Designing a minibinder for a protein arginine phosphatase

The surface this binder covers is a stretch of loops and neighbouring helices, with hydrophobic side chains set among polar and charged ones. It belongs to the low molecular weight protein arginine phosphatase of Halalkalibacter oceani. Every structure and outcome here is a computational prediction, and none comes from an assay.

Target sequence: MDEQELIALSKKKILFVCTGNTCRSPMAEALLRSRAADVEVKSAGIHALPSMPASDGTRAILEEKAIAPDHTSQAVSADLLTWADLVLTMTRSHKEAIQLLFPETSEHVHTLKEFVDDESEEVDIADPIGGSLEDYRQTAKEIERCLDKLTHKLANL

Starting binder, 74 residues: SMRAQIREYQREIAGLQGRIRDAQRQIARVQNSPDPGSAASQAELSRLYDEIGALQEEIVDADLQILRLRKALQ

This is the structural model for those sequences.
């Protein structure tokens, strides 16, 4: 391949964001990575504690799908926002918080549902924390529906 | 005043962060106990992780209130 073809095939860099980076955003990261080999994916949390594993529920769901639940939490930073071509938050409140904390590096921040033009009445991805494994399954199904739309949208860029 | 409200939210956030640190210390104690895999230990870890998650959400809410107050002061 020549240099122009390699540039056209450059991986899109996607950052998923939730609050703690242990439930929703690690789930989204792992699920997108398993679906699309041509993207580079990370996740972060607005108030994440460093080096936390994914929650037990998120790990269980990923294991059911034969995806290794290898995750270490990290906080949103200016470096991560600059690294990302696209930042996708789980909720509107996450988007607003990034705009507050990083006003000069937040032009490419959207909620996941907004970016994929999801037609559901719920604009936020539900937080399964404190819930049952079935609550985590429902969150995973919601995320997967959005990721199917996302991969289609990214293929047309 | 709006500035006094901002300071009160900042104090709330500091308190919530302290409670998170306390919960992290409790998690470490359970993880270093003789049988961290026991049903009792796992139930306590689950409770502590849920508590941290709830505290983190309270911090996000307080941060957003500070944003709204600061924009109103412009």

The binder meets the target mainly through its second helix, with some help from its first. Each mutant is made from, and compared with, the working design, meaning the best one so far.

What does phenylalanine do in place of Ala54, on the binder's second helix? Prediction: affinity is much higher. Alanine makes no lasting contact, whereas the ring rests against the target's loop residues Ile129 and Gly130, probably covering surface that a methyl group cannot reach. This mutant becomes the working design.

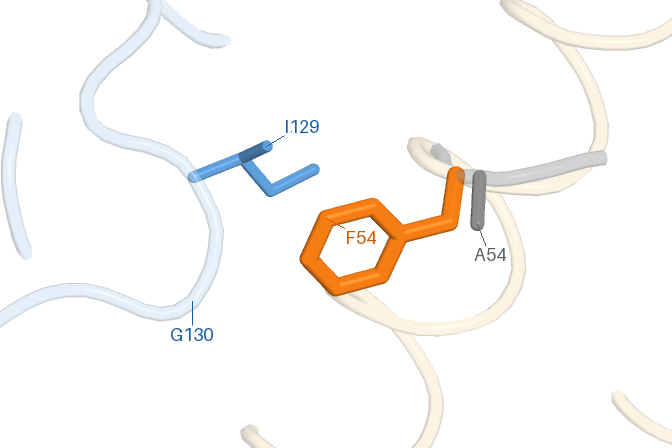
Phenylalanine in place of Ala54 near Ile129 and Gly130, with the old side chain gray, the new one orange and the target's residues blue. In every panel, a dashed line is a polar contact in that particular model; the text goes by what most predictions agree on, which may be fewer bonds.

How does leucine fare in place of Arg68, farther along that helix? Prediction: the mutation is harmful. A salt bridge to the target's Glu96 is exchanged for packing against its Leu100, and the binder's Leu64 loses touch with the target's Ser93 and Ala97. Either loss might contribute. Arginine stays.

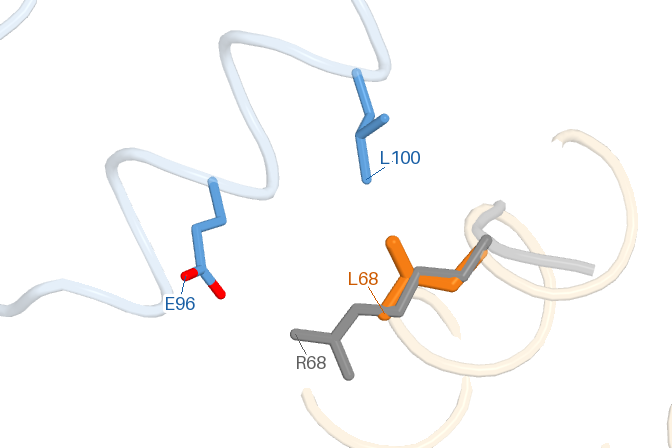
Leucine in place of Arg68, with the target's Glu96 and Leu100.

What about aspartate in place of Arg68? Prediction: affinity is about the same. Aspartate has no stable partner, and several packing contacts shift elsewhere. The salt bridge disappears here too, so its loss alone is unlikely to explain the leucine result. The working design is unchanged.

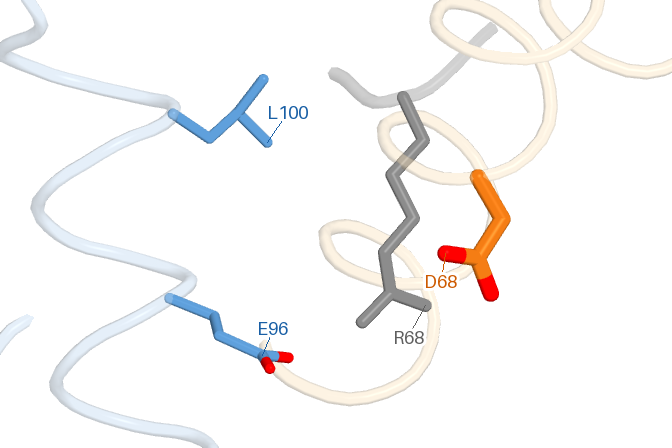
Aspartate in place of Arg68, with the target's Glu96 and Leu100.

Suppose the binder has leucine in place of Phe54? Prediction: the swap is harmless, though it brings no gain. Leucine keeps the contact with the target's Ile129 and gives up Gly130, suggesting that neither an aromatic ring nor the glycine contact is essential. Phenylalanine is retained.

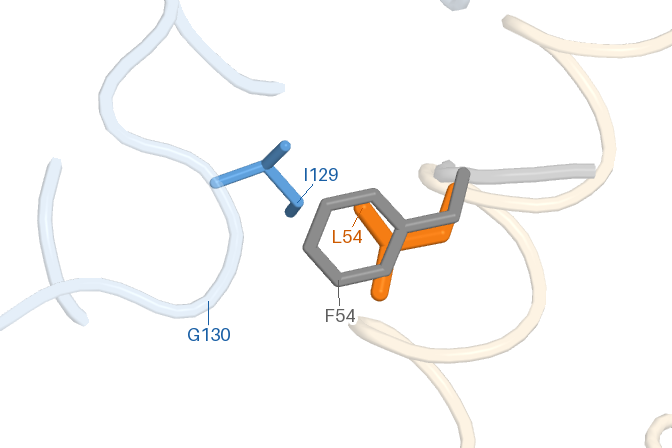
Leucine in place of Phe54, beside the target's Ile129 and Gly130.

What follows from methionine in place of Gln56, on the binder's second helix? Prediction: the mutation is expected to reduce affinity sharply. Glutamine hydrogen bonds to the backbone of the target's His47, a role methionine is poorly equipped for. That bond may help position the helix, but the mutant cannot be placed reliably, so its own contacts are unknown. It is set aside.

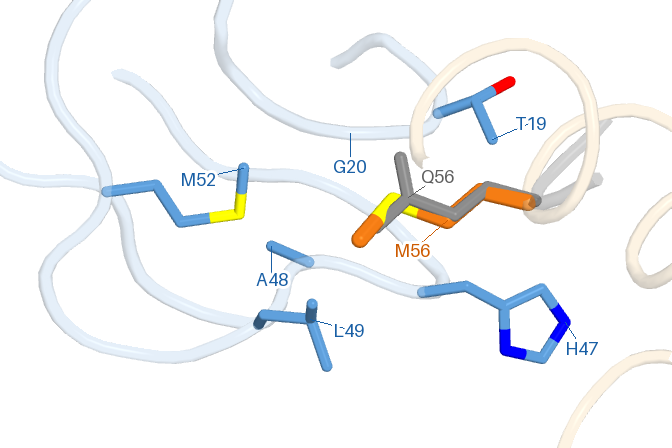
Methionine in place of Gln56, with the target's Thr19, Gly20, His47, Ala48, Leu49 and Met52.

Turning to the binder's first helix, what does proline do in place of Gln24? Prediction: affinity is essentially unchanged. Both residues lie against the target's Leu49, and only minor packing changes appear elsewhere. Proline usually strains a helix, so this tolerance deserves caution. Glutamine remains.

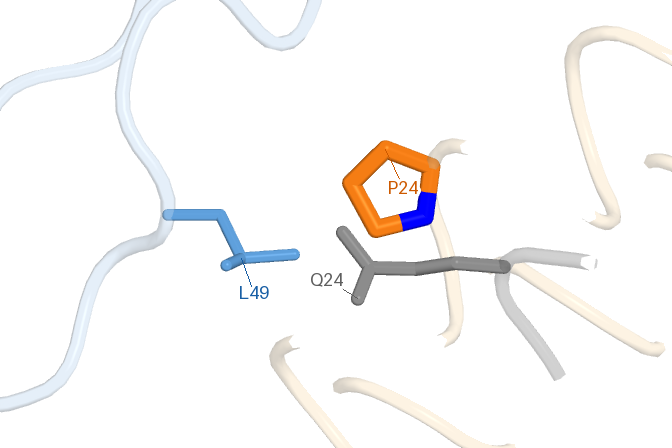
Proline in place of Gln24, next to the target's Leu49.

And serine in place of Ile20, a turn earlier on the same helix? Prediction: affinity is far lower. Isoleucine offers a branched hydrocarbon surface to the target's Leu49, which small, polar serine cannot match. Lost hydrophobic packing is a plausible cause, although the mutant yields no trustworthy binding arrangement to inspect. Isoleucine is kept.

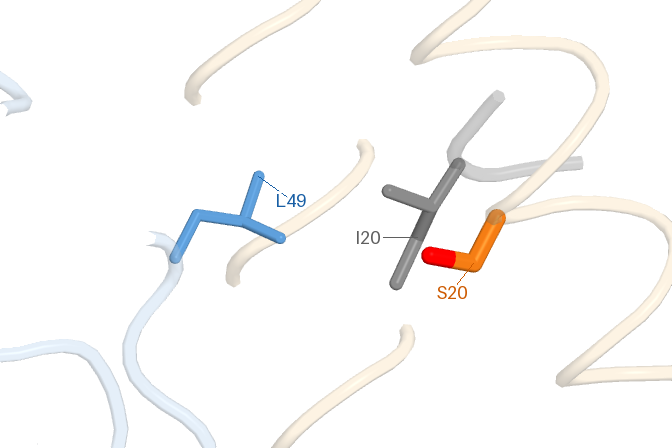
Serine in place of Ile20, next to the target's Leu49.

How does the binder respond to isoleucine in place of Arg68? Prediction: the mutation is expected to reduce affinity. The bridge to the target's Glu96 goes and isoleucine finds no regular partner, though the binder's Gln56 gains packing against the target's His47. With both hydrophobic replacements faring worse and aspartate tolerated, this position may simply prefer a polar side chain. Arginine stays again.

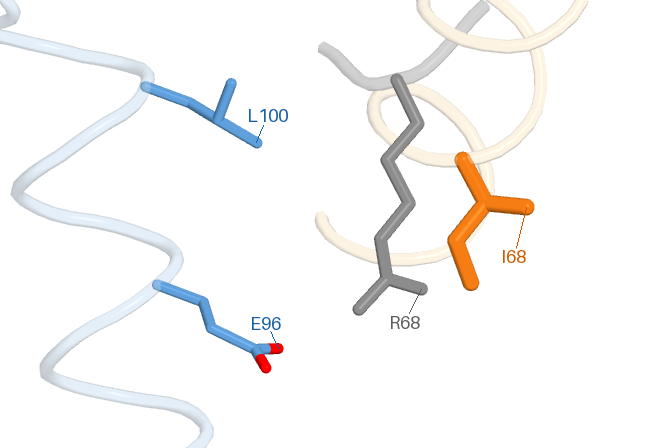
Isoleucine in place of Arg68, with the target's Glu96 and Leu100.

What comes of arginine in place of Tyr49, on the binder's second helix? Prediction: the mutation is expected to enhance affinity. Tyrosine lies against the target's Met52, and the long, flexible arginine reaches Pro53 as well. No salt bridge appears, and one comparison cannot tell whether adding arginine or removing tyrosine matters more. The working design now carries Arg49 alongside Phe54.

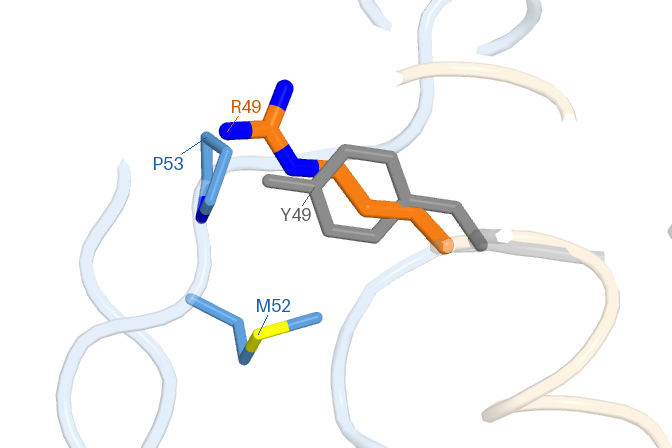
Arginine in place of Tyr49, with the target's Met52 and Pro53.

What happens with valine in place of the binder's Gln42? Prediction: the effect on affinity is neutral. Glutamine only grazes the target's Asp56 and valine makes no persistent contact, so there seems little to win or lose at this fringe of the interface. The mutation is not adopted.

********

▶ **Task goal**: Reproduce the listing above from the line that holds "What about aspartate" through the line that holds "Leucine in place of Phe54, beside", both included, with the pictures left out.

▶ **Written response**:
What about aspartate in place of Arg68? Prediction: affinity is about the same. Aspartate has no stable partner, and several packing contacts shift elsewhere. The salt bridge disappears here too, so its loss alone is unlikely to explain the leucine result. The working design is unchanged.

Aspartate in place of Arg68, with the target's Glu96 and Leu100.

Suppose the binder has leucine in place of Phe54? Prediction: the swap is harmless, though it brings no gain. Leucine keeps the contact with the target's Ile129 and gives up Gly130, suggesting that neither an aromatic ring nor the glycine contact is essential. Phenylalanine is retained.

Leucine in place of Phe54, beside the target's Ile129 and Gly130.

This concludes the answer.